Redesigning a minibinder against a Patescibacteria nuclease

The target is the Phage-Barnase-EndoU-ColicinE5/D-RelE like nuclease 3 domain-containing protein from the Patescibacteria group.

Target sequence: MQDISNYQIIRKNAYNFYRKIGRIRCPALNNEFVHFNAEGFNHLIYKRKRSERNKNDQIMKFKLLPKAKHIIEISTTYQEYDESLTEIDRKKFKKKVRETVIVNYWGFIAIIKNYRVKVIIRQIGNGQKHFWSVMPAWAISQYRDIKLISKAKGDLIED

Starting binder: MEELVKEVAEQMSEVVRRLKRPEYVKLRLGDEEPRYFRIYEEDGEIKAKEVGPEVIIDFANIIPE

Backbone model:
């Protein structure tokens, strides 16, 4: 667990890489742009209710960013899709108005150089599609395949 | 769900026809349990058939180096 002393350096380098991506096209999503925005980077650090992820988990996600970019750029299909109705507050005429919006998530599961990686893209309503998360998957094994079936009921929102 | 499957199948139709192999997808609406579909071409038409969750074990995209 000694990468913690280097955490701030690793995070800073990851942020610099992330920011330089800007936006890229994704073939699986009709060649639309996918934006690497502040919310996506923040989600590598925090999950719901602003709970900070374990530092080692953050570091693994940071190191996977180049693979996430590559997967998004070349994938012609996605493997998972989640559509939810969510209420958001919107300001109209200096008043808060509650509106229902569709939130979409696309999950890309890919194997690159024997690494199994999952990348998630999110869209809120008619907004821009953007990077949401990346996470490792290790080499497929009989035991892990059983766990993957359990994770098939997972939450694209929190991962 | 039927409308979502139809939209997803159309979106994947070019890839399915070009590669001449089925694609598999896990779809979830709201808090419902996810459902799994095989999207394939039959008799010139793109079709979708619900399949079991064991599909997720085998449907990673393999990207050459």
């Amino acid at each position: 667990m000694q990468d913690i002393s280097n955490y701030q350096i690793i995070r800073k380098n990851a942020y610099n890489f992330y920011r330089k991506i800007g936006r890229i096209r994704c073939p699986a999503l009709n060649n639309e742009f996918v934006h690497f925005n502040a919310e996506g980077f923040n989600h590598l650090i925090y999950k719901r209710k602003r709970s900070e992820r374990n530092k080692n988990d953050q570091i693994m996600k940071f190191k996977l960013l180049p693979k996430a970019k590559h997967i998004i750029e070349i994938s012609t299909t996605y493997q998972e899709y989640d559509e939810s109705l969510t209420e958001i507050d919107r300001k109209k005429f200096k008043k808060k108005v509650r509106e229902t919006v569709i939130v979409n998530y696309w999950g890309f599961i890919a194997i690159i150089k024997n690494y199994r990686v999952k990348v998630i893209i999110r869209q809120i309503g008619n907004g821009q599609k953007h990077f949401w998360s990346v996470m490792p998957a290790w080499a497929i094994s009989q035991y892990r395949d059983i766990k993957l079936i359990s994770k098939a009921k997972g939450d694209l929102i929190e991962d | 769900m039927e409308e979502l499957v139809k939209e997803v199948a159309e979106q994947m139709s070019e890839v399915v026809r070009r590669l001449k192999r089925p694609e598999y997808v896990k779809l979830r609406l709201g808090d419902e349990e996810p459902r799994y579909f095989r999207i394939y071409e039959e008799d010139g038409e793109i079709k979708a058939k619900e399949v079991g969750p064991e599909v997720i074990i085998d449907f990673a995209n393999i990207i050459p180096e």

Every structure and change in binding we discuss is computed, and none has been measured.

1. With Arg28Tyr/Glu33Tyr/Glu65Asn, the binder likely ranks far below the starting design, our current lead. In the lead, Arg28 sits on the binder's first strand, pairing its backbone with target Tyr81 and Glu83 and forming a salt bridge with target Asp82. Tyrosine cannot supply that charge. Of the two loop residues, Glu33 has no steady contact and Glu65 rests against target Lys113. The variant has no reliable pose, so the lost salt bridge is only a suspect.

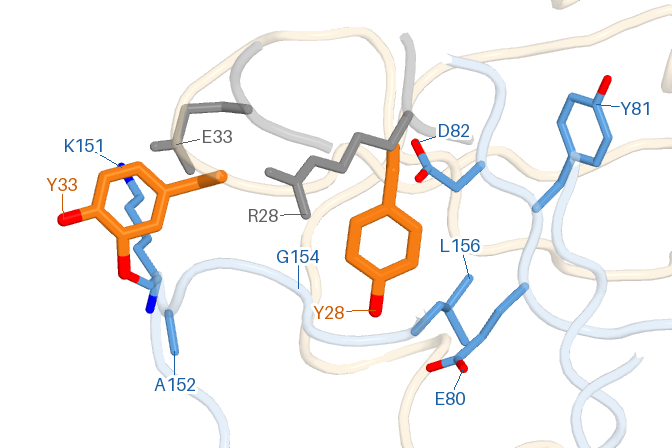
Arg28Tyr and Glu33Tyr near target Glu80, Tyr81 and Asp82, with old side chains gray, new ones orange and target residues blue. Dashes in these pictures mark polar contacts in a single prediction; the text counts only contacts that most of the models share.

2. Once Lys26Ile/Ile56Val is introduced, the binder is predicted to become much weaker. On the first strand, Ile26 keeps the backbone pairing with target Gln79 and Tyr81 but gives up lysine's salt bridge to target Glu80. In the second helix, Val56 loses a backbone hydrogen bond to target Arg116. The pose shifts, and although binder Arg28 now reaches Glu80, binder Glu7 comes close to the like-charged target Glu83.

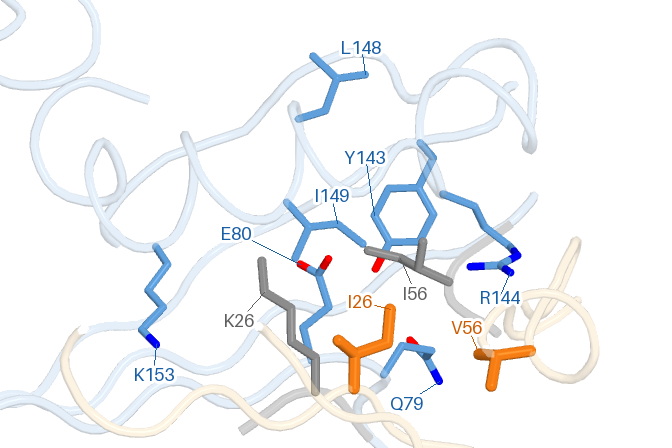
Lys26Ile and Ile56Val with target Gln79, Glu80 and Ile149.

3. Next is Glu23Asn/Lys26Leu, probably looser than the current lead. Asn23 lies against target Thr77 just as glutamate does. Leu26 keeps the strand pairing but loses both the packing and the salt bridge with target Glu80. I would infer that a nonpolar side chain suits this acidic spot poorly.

[REQUIRED WORK]: Because the pictures are not wanted, retype only the text of every record, exactly as given.

[PROBLEM SOLUTION]:
Redesigning a minibinder against a Patescibacteria nuclease

The target is the Phage-Barnase-EndoU-ColicinE5/D-RelE like nuclease 3 domain-containing protein from the Patescibacteria group.

Target sequence: MQDISNYQIIRKNAYNFYRKIGRIRCPALNNEFVHFNAEGFNHLIYKRKRSERNKNDQIMKFKLLPKAKHIIEISTTYQEYDESLTEIDRKKFKKKVRETVIVNYWGFIAIIKNYRVKVIIRQIGNGQKHFWSVMPAWAISQYRDIKLISKAKGDLIED

Starting binder: MEELVKEVAEQMSEVVRRLKRPEYVKLRLGDEEPRYFRIYEEDGEIKAKEVGPEVIIDFANIIPE

Backbone model:
């Protein structure tokens, strides 16, 4: 667990890489742009209710960013899709108005150089599609395949 | 769900026809349990058939180096 002393350096380098991506096209999503925005980077650090992820988990996600970019750029299909109705507050005429919006998530599961990686893209309503998360998957094994079936009921929102 | 499957199948139709192999997808609406579909071409038409969750074990995209 000694990468913690280097955490701030690793995070800073990851942020610099992330920011330089800007936006890229994704073939699986009709060649639309996918934006690497502040919310996506923040989600590598925090999950719901602003709970900070374990530092080692953050570091693994940071190191996977180049693979996430590559997967998004070349994938012609996605493997998972989640559509939810969510209420958001919107300001109209200096008043808060509650509106229902569709939130979409696309999950890309890919194997690159024997690494199994999952990348998630999110869209809120008619907004821009953007990077949401990346996470490792290790080499497929009989035991892990059983766990993957359990994770098939997972939450694209929190991962 | 039927409308979502139809939209997803159309979106994947070019890839399915070009590669001449089925694609598999896990779809979830709201808090419902996810459902799994095989999207394939039959008799010139793109079709979708619900399949079991064991599909997720085998449907990673393999990207050459």
């Amino acid at each position: 667990m000694q990468d913690i002393s280097n955490y701030q350096i690793i995070r800073k380098n990851a942020y610099n890489f992330y920011r330089k991506i800007g936006r890229i096209r994704c073939p699986a999503l009709n060649n639309e742009f996918v934006h690497f925005n502040a919310e996506g980077f923040n989600h590598l650090i925090y999950k719901r209710k602003r709970s900070e992820r374990n530092k080692n988990d953050q570091i693994m996600k940071f190191k996977l960013l180049p693979k996430a970019k590559h997967i998004i750029e070349i994938s012609t299909t996605y493997q998972e899709y989640d559509e939810s109705l969510t209420e958001i507050d919107r300001k109209k005429f200096k008043k808060k108005v509650r509106e229902t919006v569709i939130v979409n998530y696309w999950g890309f599961i890919a194997i690159i150089k024997n690494y199994r990686v999952k990348v998630i893209i999110r869209q809120i309503g008619n907004g821009q599609k953007h990077f949401w998360s990346v996470m490792p998957a290790w080499a497929i094994s009989q035991y892990r395949d059983i766990k993957l079936i359990s994770k098939a009921k997972g939450d694209l929102i929190e991962d | 769900m039927e409308e979502l499957v139809k939209e997803v199948a159309e979106q994947m139709s070019e890839v399915v026809r070009r590669l001449k192999r089925p694609e598999y997808v896990k779809l979830r609406l709201g808090d419902e349990e996810p459902r799994y579909f095989r999207i394939y071409e039959e008799d010139g038409e793109i079709k979708a058939k619900e399949v079991g969750p064991e599909v997720i074990i085998d449907f990673a995209n393999i990207i050459p180096e």

Every structure and change in binding we discuss is computed, and none has been measured.

1. With Arg28Tyr/Glu33Tyr/Glu65Asn, the binder likely ranks far below the starting design, our current lead. In the lead, Arg28 sits on the binder's first strand, pairing its backbone with target Tyr81 and Glu83 and forming a salt bridge with target Asp82. Tyrosine cannot supply that charge. Of the two loop residues, Glu33 has no steady contact and Glu65 rests against target Lys113. The variant has no reliable pose, so the lost salt bridge is only a suspect.

Arg28Tyr and Glu33Tyr near target Glu80, Tyr81 and Asp82, with old side chains gray, new ones orange and target residues blue. Dashes in these pictures mark polar contacts in a single prediction; the text counts only contacts that most of the models share.

2. Once Lys26Ile/Ile56Val is introduced, the binder is predicted to become much weaker. On the first strand, Ile26 keeps the backbone pairing with target Gln79 and Tyr81 but gives up lysine's salt bridge to target Glu80. In the second helix, Val56 loses a backbone hydrogen bond to target Arg116. The pose shifts, and although binder Arg28 now reaches Glu80, binder Glu7 comes close to the like-charged target Glu83.

Lys26Ile and Ile56Val with target Gln79, Glu80 and Ile149.

3. Next is Glu23Asn/Lys26Leu, probably looser than the current lead. Asn23 lies against target Thr77 just as glutamate does. Leu26 keeps the strand pairing but loses both the packing and the salt bridge with target Glu80. I would infer that a nonpolar side chain suits this acidic spot poorly.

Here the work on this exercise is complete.